:: What to do ::
From the listing below, pull each line that includes "charge".

(Beginning of Listed entries)

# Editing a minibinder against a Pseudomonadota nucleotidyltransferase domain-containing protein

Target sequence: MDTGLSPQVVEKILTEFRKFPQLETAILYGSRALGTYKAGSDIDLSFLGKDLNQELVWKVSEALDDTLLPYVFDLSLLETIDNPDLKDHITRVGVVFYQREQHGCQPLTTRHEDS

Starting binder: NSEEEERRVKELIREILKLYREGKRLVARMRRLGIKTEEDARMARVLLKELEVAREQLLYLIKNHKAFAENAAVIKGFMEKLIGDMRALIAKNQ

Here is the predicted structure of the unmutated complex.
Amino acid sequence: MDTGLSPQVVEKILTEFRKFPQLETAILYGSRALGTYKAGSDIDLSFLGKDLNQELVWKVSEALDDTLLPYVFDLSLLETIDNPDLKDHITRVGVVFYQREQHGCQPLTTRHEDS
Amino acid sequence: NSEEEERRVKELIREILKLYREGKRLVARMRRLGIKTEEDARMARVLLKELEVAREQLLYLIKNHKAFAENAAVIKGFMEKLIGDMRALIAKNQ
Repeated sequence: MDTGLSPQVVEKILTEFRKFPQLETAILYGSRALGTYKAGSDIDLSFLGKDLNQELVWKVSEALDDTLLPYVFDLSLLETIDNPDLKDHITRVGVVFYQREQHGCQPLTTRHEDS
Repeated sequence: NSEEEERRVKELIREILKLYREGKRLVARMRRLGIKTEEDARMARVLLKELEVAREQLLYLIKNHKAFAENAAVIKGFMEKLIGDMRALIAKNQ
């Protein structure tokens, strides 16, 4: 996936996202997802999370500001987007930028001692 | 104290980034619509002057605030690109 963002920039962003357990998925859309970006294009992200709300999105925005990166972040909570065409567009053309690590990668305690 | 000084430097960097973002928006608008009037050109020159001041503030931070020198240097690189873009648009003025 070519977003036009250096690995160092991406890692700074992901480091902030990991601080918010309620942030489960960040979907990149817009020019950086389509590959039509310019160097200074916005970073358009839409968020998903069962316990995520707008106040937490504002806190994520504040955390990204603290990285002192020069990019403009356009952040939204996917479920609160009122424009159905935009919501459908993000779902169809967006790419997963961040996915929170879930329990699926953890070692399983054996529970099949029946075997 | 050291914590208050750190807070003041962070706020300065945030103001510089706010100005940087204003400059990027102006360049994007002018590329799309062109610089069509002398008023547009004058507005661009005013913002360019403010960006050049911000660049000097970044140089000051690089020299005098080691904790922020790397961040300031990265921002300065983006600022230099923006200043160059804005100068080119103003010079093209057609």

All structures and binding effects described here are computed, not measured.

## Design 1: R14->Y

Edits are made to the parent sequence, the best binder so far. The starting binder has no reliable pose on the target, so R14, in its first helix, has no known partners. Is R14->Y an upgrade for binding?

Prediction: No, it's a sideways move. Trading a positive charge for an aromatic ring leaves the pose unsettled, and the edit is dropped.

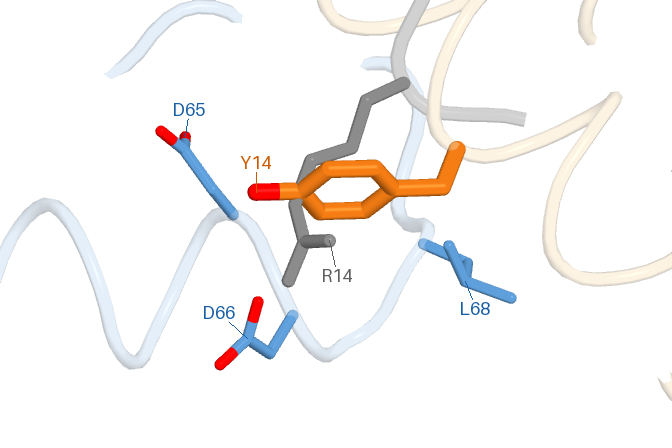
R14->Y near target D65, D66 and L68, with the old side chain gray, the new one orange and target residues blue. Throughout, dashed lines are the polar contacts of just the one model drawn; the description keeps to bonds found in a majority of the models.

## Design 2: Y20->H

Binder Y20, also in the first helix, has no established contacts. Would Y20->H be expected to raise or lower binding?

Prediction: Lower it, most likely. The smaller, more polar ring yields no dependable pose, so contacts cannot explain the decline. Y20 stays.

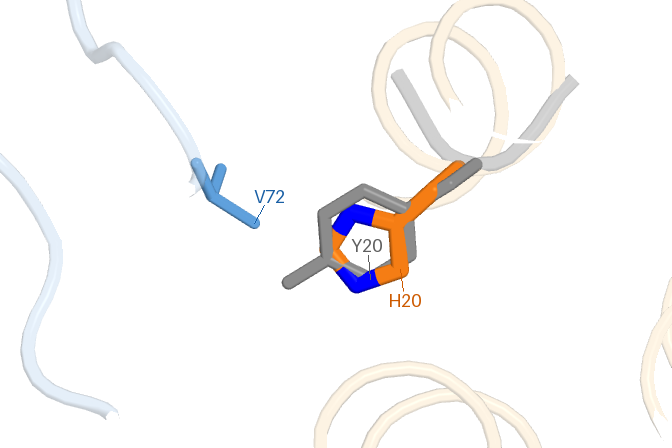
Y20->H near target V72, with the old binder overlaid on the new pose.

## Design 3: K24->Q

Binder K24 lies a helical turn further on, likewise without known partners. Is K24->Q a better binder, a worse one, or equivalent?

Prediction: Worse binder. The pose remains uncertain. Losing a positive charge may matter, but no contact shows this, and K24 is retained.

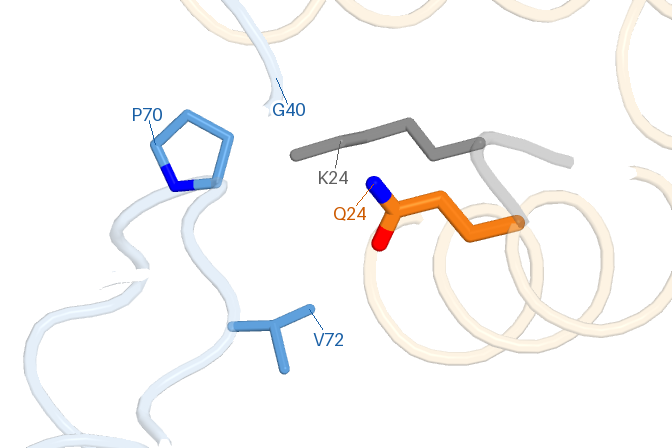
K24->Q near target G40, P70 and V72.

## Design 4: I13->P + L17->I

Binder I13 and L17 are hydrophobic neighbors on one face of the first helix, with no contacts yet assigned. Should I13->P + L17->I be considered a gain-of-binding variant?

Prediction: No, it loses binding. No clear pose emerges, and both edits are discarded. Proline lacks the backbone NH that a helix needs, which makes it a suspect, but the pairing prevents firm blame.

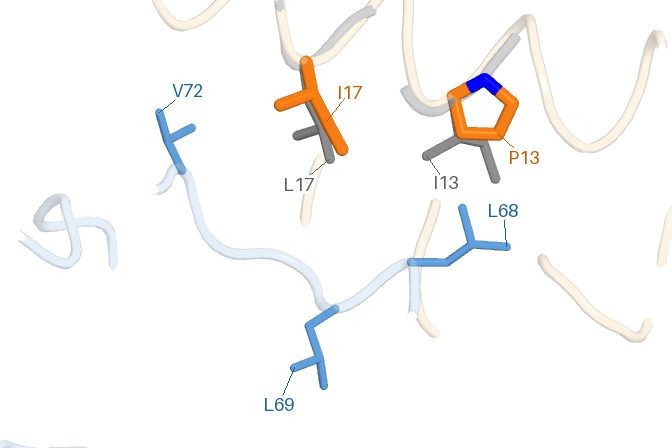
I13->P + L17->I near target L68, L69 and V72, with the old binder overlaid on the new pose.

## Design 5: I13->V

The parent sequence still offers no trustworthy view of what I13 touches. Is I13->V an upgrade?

(End of Listed entries)

:: Finished task ::
Prediction: No, it's a sideways move. Trading a positive charge for an aromatic ring leaves the pose unsettled, and the edit is dropped.
Prediction: Worse binder. The pose remains uncertain. Losing a positive charge may matter, but no contact shows this, and K24 is retained.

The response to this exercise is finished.